◆ **DESCRIPTION OF THE TASK**: Print exactly the lines below between the line containing "The Phe45 and" and the line containing "Q: What do these second-helix edits bring?", counting both of those lines. Leave pictures out.
____________________
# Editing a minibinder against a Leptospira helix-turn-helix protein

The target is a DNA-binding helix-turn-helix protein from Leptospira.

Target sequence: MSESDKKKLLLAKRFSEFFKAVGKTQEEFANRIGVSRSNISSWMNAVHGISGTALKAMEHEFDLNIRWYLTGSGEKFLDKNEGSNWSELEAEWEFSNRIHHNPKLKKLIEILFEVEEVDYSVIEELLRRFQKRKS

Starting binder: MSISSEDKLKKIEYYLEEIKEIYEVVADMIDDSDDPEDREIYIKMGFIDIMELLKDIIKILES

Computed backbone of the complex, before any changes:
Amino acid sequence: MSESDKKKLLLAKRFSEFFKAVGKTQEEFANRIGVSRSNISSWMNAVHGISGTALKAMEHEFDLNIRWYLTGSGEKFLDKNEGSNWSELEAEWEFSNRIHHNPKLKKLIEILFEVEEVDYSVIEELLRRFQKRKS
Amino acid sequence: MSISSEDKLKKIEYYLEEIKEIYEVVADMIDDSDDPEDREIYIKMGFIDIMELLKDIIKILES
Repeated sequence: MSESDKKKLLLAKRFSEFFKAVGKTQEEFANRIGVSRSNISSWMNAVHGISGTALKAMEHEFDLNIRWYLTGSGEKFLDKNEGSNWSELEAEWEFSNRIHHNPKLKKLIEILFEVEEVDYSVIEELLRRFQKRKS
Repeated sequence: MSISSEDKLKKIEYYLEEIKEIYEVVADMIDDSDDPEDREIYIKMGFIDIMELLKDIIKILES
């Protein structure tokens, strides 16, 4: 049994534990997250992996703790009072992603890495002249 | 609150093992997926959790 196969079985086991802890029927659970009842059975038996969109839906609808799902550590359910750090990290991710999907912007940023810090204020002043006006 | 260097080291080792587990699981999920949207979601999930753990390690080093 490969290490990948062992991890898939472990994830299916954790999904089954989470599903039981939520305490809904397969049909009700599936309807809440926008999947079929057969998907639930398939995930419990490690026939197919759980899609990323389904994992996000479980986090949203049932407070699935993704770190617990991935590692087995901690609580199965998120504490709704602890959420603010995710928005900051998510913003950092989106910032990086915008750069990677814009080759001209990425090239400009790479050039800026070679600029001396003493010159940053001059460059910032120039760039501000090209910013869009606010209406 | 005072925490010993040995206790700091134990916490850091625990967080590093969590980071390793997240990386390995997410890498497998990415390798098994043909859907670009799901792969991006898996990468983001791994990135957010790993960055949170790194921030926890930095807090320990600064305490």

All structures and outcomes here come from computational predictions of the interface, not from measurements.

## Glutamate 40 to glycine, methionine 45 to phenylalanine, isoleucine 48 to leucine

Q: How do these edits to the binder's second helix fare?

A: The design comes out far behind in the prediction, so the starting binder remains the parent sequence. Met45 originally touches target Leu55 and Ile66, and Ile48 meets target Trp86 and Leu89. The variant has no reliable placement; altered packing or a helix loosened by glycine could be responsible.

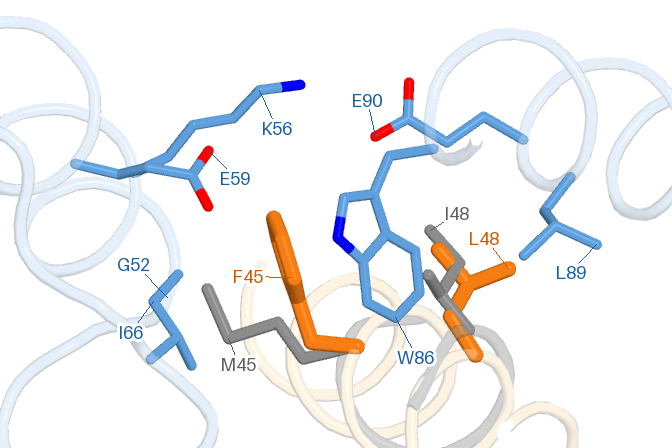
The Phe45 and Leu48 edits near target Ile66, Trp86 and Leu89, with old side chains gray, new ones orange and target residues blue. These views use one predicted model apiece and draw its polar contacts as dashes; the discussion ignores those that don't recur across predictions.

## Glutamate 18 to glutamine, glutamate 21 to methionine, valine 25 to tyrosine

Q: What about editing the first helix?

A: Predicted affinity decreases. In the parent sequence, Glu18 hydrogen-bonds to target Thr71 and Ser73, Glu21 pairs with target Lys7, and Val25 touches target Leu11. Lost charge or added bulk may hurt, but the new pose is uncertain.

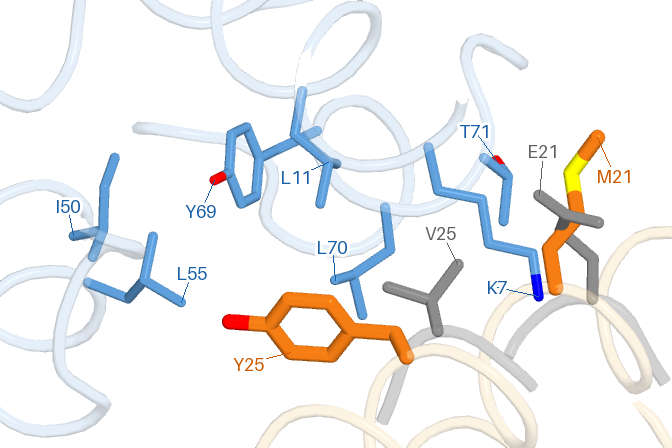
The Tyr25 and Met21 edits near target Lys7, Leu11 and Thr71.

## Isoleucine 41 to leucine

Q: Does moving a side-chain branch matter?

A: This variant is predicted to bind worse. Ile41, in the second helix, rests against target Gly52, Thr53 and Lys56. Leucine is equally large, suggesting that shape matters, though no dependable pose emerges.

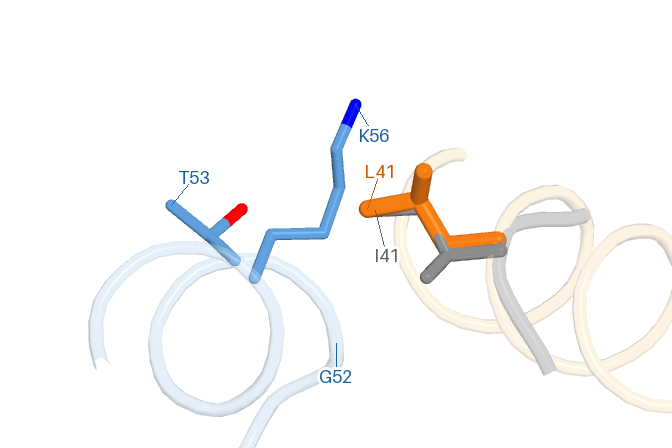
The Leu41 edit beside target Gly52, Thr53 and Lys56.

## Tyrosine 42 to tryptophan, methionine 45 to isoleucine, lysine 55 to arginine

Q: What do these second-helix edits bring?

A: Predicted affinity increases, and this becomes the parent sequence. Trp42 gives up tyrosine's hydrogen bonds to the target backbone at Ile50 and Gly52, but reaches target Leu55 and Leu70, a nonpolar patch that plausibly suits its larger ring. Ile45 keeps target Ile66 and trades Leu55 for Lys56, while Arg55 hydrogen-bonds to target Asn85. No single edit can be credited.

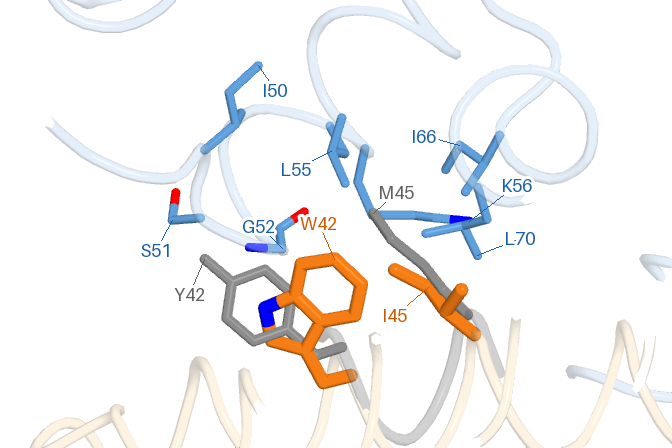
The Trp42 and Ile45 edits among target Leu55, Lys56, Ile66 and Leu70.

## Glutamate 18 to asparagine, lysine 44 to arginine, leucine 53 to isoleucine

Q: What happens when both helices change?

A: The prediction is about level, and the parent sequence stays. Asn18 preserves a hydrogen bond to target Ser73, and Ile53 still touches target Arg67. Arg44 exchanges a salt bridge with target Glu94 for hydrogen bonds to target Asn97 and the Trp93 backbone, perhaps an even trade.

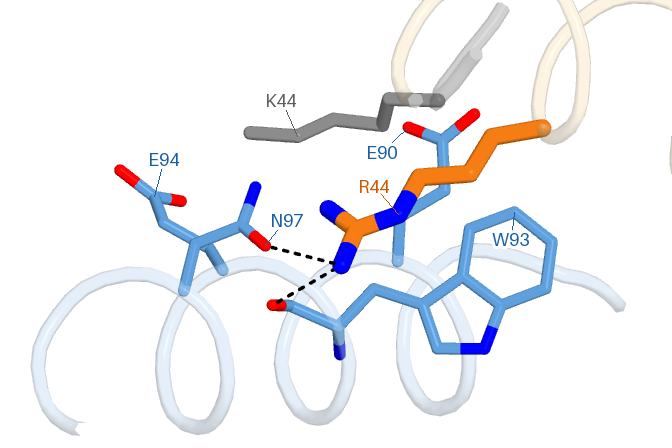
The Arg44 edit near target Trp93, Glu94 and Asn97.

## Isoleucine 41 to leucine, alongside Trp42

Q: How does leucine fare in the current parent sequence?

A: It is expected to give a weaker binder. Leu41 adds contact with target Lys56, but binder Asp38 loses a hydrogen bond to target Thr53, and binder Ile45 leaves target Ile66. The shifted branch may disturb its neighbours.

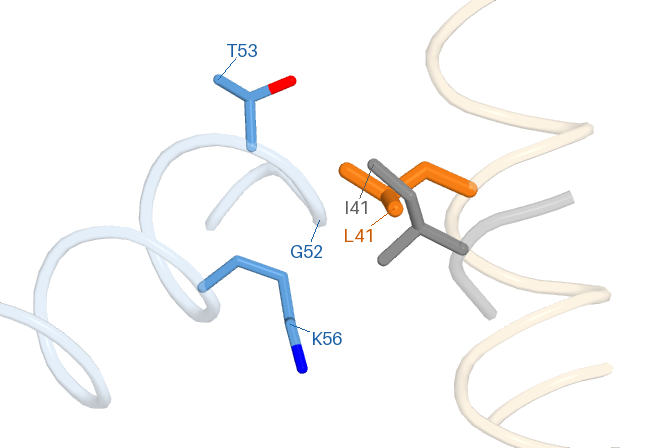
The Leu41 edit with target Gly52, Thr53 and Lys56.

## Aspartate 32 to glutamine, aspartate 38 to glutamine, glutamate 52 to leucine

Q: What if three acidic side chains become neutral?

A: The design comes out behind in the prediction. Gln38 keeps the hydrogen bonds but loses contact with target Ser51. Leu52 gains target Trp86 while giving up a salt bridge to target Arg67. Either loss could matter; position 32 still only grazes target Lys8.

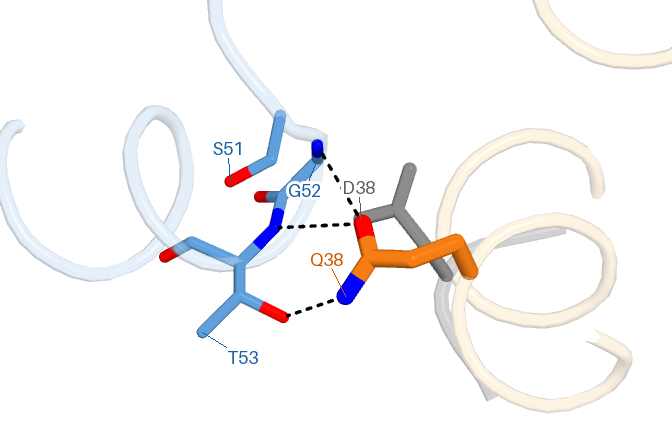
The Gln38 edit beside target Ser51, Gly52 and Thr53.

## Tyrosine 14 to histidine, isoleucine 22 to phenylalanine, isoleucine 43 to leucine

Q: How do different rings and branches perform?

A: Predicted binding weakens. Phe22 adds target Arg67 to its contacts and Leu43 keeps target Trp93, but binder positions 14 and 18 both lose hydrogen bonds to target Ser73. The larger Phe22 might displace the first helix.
____________________
◆ **SOLVED PROBLEM**:
The Phe45 and Leu48 edits near target Ile66, Trp86 and Leu89, with old side chains gray, new ones orange and target residues blue. These views use one predicted model apiece and draw its polar contacts as dashes; the discussion ignores those that don't recur across predictions.

## Glutamate 18 to glutamine, glutamate 21 to methionine, valine 25 to tyrosine

Q: What about editing the first helix?

A: Predicted affinity decreases. In the parent sequence, Glu18 hydrogen-bonds to target Thr71 and Ser73, Glu21 pairs with target Lys7, and Val25 touches target Leu11. Lost charge or added bulk may hurt, but the new pose is uncertain.

The Tyr25 and Met21 edits near target Lys7, Leu11 and Thr71.

## Isoleucine 41 to leucine

Q: Does moving a side-chain branch matter?

A: This variant is predicted to bind worse. Ile41, in the second helix, rests against target Gly52, Thr53 and Lys56. Leucine is equally large, suggesting that shape matters, though no dependable pose emerges.

The Leu41 edit beside target Gly52, Thr53 and Lys56.

## Tyrosine 42 to tryptophan, methionine 45 to isoleucine, lysine 55 to arginine

Q: What do these second-helix edits bring?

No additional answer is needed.